Last week the ECB’s Bazooka deal seems to gotten the financial market upbeat.
Yesterday, positive sentiments suddenly evaporated on the bizarre twist of events unraveling in Greece.
Greek Prime Minister George Papandreou unexpectedly called for a referendum on the Euro bailout measures that heightened the risks of a default. A default could trigger a derivatives meltdown, as well as, jeopardize the recent agreement.
This from Bloomberg,
Greek Prime Minister George Papandreou called a referendum and a parliamentary confidence vote, raising the prospect of derailing the European bailout effort and pushing Greece into default. Stocks and the euro tumbled.
Papandreou’s gambit risks pushing the country into default if rejected by voters, and raises the ante with dissidents in his own party. Papandreou’s popularity has plunged after a raft of austerity measures cut pensions and wages, increased taxes and sparked a wave of social unrest. An opinion poll published Oct. 29 showed most Greeks believe the accord on a new bailout package and a debt writedown is negative.
“Papandreou could lose the referendum, which means that new elections would have to be called,” Thomas Costerg, European economist at Standard Chartered Bank in London, said in an e-mail. “Heightened Greek uncertainty could propagate to other fragile euro-area countries, in particular Italy.”…
Separately, the International Swaps and Derivatives Association said that the euro-area proposals for Greek bonds appear to involve “a voluntary exchange that would not be binding on all holders,” according to an e-mailed statement.
“As such, it does not appear to be likely that the euro zone proposal will trigger payments under existing CDS contracts,” the statement said. “However, whether or not it does so will be decided by the Determinations Committee on the basis of specific facts, if a request is made to them.”
The ISDA statement late yesterday follows a review of whether the proposal would constitute a “credit event” for holders of credit-default swaps linked to the securities.

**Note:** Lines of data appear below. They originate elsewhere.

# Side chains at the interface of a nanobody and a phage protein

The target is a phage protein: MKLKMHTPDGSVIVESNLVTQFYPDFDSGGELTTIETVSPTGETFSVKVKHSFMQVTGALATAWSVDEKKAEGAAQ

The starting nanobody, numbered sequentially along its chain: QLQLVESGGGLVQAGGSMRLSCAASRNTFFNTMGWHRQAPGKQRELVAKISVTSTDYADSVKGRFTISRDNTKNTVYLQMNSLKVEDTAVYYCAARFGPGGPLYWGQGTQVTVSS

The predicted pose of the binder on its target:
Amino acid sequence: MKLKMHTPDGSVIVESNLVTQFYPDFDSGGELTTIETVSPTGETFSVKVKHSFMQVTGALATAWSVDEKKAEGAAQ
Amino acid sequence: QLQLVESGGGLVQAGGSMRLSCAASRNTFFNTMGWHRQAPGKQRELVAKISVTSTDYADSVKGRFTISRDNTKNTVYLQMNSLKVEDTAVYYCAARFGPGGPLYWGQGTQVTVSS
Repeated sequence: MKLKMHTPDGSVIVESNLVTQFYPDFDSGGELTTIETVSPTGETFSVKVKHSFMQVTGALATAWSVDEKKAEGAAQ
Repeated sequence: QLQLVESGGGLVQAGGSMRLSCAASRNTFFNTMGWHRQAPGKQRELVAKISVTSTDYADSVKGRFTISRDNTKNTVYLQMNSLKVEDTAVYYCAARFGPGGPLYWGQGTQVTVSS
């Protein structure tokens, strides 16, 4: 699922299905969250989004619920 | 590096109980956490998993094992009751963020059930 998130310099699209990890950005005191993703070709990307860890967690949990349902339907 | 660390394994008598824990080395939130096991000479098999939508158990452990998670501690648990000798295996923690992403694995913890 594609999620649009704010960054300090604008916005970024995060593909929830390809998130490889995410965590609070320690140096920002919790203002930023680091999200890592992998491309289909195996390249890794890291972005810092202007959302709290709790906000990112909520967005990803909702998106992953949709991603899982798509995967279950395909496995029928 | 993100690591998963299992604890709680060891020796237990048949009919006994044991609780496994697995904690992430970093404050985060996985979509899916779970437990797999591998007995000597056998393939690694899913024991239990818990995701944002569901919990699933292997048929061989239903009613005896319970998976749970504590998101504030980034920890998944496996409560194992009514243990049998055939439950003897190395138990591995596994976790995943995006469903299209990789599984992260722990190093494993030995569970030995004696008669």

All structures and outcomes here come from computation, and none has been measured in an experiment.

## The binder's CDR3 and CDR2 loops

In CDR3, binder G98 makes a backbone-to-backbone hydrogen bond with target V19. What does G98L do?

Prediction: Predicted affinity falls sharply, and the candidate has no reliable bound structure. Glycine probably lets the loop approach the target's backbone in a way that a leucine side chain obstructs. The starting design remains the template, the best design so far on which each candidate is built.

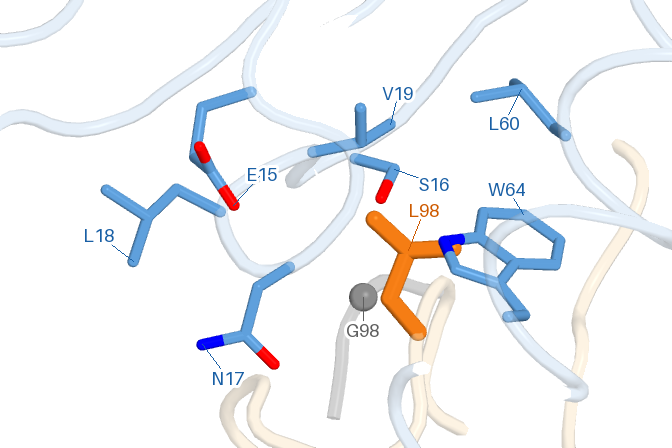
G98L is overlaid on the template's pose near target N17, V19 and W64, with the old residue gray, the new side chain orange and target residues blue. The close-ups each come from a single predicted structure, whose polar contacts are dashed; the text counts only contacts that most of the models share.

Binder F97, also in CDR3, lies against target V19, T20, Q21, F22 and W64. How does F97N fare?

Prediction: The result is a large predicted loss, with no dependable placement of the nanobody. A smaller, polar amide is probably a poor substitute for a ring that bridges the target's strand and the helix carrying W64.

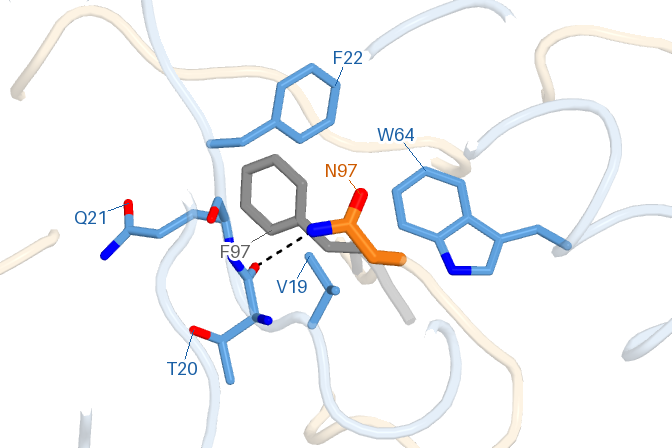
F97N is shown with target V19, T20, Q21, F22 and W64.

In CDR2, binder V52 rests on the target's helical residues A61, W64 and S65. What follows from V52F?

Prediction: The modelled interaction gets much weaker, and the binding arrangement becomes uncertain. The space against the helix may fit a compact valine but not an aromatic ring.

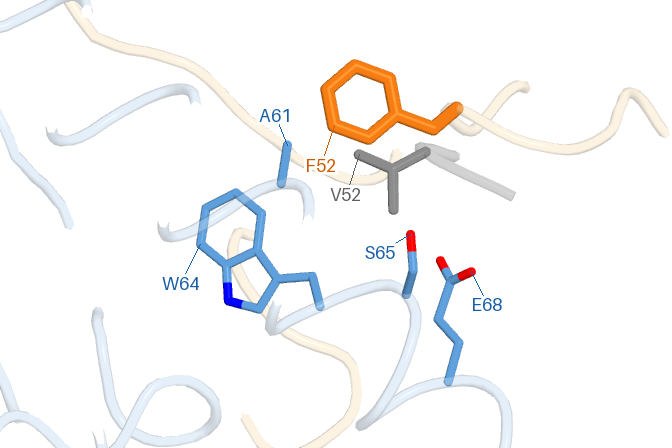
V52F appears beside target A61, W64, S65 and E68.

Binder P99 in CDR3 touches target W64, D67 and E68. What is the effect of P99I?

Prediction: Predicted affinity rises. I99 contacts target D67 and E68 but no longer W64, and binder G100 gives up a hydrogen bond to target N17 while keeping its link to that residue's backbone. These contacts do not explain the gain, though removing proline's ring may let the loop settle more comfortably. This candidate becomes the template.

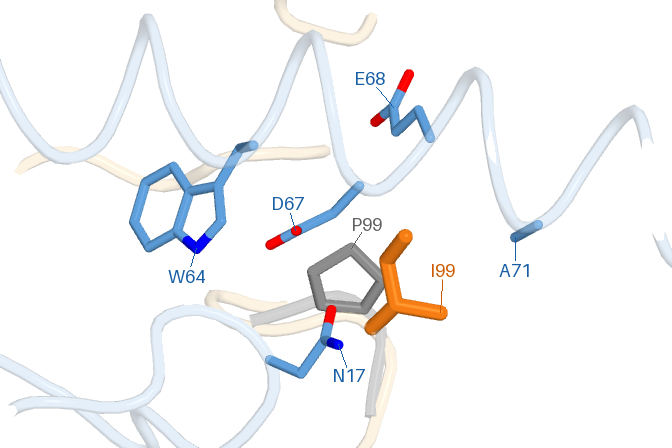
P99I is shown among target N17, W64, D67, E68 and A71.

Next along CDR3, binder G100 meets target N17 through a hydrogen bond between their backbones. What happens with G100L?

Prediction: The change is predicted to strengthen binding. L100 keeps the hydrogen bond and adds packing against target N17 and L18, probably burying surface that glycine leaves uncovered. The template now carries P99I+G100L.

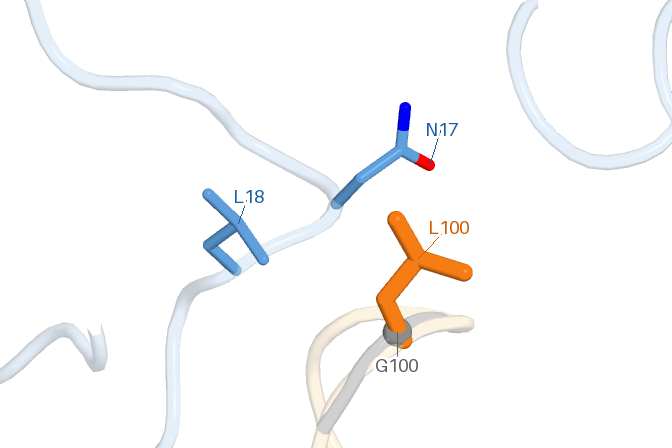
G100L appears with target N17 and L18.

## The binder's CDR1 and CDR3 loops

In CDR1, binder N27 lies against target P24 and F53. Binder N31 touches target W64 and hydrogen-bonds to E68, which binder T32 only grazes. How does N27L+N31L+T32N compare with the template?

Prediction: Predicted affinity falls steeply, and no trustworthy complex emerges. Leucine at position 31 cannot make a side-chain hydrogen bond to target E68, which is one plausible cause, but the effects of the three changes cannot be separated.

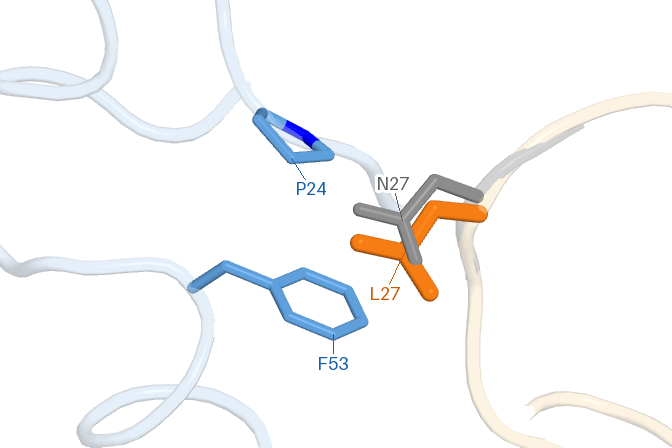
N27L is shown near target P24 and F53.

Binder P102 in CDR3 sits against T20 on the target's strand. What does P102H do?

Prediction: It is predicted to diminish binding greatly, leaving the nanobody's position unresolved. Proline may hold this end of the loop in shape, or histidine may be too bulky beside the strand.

The deteriorating political events has even led to an abrupt reshuffling of their key military officers.
From the Telegraph,
In a surprise development, Panos Beglitis, Defence Minister, a close confidante of Mr Papandreou, summoned the chiefs of the army, navy and air-force and announced that they were being replaced by other senior officers.
Neither the minister nor any government spokesman offered an explanation for the sudden, sweeping changes, which were scheduled to be considered on November 7 as part of a regular annual review of military leadership retirements and promotions. Usually the annual changes do not affect the entire leadership.
To my perspective, the Greek political drama (or tragedy) has now diffused to the military hierarchy which implies of increased risks of a mutiny or a coup d'état.
Additionally, Papandreou’s grip over the Greek government appears to be crumbling
According to the Business Insider,
Meanwhile, turmoil seethes within Papandreou's ruling PASOK party. One PASOK MP has already resigned over the referendum decision and six more have called for Papandreou's resignation, according to eKathermirini.
The opposition has even stepped up calls for a snap election instead of a referendum where the referendum “was putting Greece's EU membership at risk”.
Again, political events in the Eurozone has been unfolding real fast. Uncertainty clouds the marketplace.